Optimization problem meta-heuristics solver for easy modeling.

Installation

Use pip

$ pip install codableopt

Use setup.py

# Master branch
$ git clone https://github.com/recruit-tech/codable-model-optimizer
$ python3 setup.py install

Example Usage

Sample1

import numpy as np
from codableopt import *

# set problem
problem = Problem(is_max_problem=True)

# define variables
x = IntVariable(name='x', lower=np.double(0), upper=np.double(5))
y = DoubleVariable(name='y', lower=np.double(0.0), upper=None)
z = CategoryVariable(name='z', categories=['a', 'b', 'c'])

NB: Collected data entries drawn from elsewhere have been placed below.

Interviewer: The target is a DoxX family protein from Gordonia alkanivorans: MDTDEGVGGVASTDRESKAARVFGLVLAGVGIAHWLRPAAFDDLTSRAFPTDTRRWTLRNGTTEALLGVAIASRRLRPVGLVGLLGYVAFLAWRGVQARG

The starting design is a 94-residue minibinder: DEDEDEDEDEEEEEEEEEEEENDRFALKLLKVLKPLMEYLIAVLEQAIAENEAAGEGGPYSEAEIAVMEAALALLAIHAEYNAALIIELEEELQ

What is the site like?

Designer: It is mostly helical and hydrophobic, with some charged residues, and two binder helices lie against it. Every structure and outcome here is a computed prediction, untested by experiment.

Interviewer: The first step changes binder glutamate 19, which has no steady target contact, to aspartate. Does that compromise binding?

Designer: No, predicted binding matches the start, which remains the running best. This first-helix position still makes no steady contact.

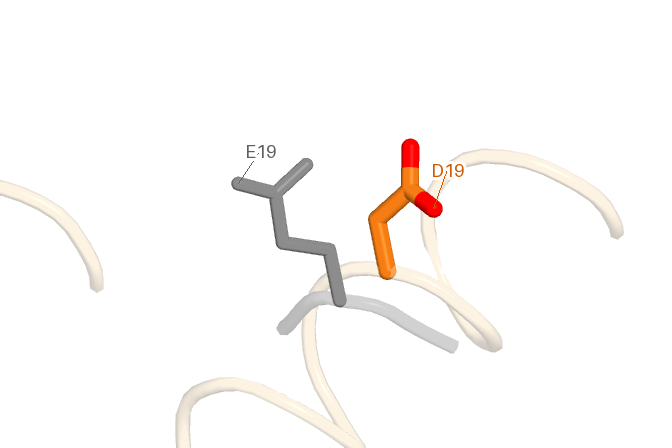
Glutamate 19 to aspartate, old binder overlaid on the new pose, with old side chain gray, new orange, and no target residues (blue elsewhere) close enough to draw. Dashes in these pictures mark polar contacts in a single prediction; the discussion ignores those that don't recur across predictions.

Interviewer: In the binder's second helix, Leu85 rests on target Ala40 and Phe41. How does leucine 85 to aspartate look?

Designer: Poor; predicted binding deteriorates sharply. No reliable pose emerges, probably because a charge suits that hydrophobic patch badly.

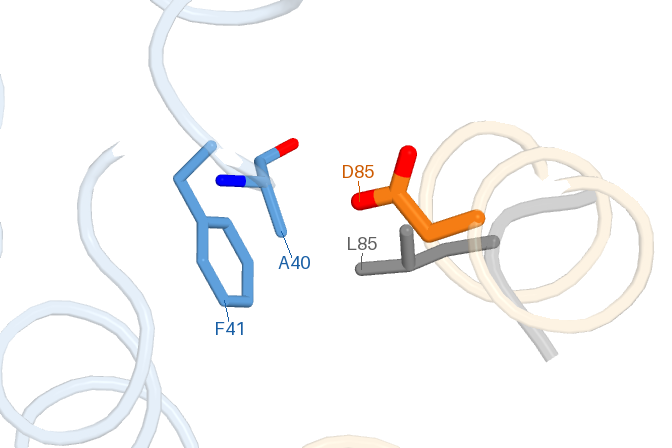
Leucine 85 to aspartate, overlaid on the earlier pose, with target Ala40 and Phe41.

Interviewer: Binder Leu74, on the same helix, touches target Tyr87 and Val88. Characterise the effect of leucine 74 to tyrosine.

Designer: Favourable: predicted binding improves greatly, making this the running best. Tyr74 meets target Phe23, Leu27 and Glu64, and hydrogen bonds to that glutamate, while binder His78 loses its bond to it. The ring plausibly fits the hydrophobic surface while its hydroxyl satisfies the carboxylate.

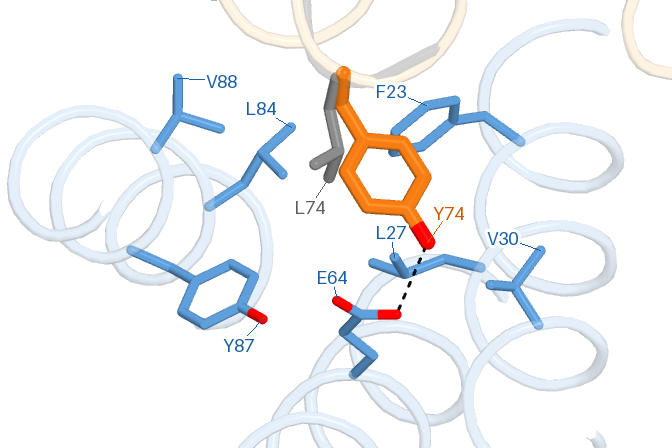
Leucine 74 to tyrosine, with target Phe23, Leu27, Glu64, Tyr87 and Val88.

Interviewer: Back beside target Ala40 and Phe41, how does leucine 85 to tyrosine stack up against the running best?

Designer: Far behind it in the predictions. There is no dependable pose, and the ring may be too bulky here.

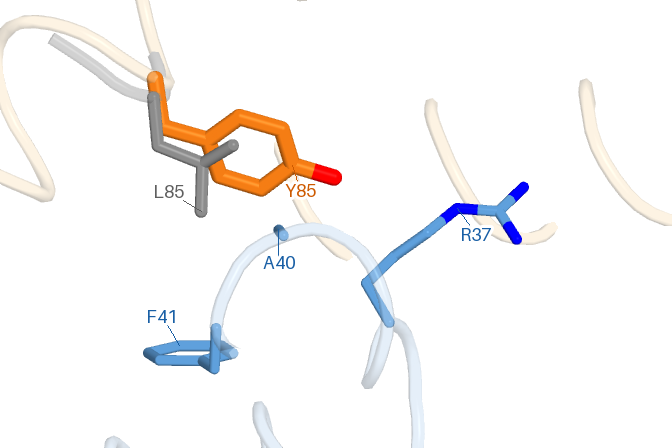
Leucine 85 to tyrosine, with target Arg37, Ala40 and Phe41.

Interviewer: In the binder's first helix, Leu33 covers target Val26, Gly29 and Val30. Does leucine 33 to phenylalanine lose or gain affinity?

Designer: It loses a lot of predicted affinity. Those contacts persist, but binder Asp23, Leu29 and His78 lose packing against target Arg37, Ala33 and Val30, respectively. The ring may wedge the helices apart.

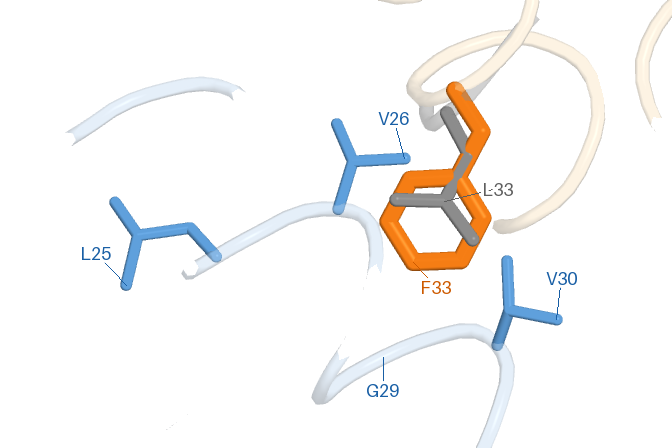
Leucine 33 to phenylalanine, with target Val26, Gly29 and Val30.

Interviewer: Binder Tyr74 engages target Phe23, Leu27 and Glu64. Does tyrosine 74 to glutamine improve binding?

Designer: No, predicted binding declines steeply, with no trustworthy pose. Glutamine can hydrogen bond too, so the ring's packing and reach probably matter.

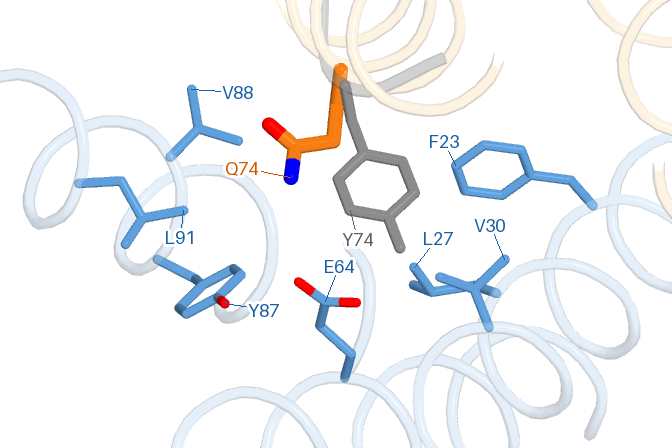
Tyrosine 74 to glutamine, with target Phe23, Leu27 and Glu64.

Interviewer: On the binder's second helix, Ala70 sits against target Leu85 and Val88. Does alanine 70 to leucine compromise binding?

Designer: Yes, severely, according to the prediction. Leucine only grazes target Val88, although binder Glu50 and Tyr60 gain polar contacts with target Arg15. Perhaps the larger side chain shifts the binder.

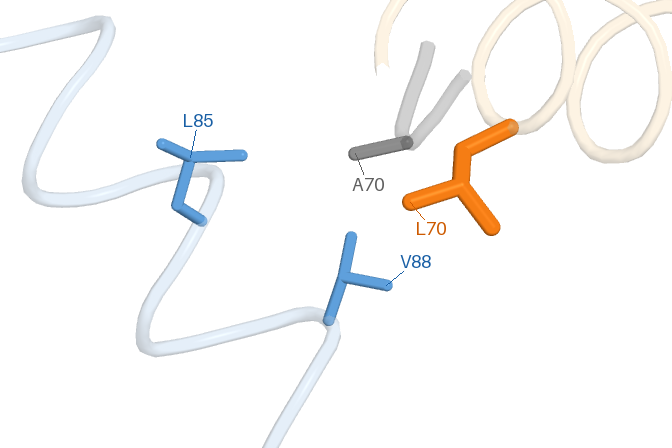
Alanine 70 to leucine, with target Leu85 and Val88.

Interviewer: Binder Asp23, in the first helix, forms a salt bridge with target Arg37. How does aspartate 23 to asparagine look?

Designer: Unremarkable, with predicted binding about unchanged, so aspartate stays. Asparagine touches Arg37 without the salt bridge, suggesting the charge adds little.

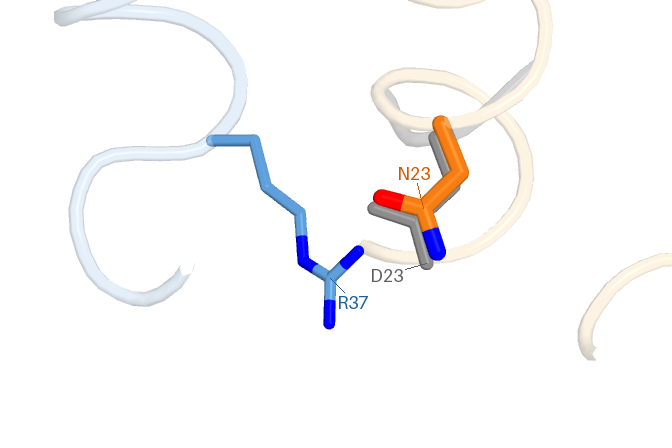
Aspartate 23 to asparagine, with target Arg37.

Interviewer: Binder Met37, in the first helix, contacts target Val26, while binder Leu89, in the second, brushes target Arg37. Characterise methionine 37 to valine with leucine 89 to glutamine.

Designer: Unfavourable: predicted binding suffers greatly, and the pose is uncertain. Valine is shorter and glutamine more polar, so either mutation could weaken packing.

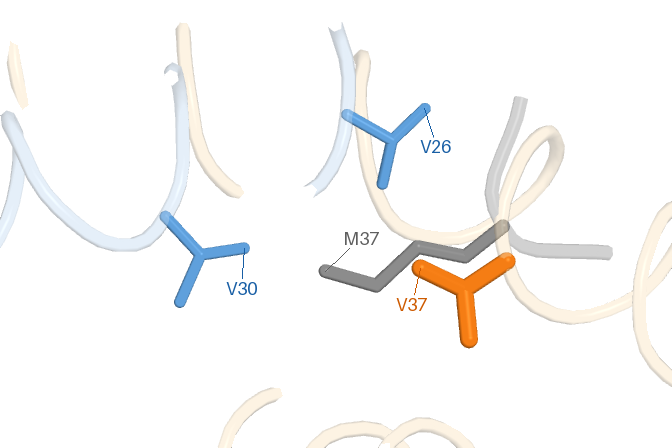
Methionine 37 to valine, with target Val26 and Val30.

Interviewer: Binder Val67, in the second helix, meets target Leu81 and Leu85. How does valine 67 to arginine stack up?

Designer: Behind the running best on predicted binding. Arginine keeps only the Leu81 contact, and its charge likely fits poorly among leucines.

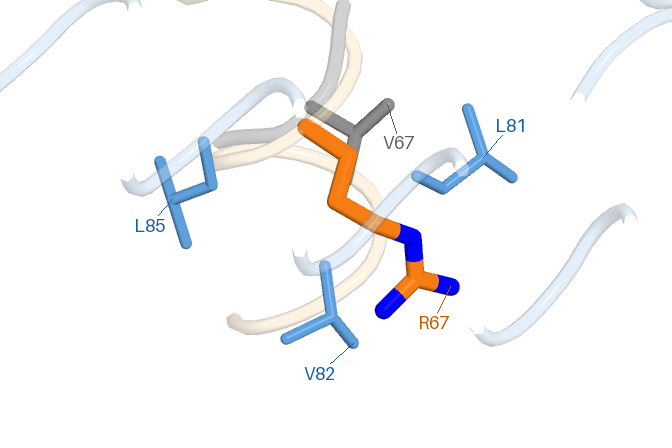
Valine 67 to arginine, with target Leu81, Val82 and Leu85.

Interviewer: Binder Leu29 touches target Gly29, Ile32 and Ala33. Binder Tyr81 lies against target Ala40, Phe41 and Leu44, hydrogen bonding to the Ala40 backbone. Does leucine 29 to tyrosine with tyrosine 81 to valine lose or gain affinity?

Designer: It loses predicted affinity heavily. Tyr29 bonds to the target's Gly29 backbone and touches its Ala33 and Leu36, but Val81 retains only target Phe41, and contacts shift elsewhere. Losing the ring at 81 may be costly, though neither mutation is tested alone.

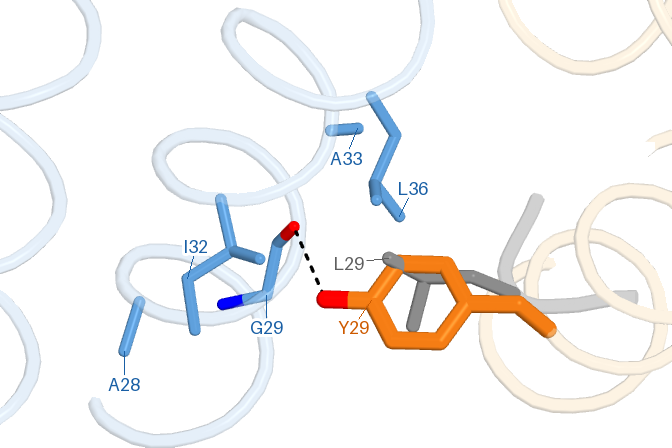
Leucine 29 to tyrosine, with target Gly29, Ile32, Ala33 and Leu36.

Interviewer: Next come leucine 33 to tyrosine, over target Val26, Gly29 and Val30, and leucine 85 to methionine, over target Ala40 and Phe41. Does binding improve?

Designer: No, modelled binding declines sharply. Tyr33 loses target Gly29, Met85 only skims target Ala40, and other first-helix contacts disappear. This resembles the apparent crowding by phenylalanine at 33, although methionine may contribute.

# define objective function
def objective_function(var_x, var_y, var_z, parameters):
    obj_value = parameters['coef_x'] * var_x + parameters['coef_y'] * var_y

    if var_z == 'a':
        obj_value += 10.0
    elif var_z == 'b':
        obj_value += 8.0
    else:
        # var_z == 'c'
        obj_value -= 3.0

    return obj_value


# set objective function and its arguments
problem += Objective(objective=objective_function,
                     args_map={'var_x': x,
                               'var_y': y,
                               'var_z': z,
                               'parameters': {'coef_x': -3.0, 'coef_y': 4.0}})

# define constraint
problem += 2 * x + 4 * y + 2 * (z == 'a') + 3 * (z == ('b', 'c')) <= 8
problem += 2 * x - y + 2 * (z == 'b') > 3

print(problem)

solver = OptSolver()

# generate optimization methods to be used within the solver
method = PenaltyAdjustmentMethod(steps=40000)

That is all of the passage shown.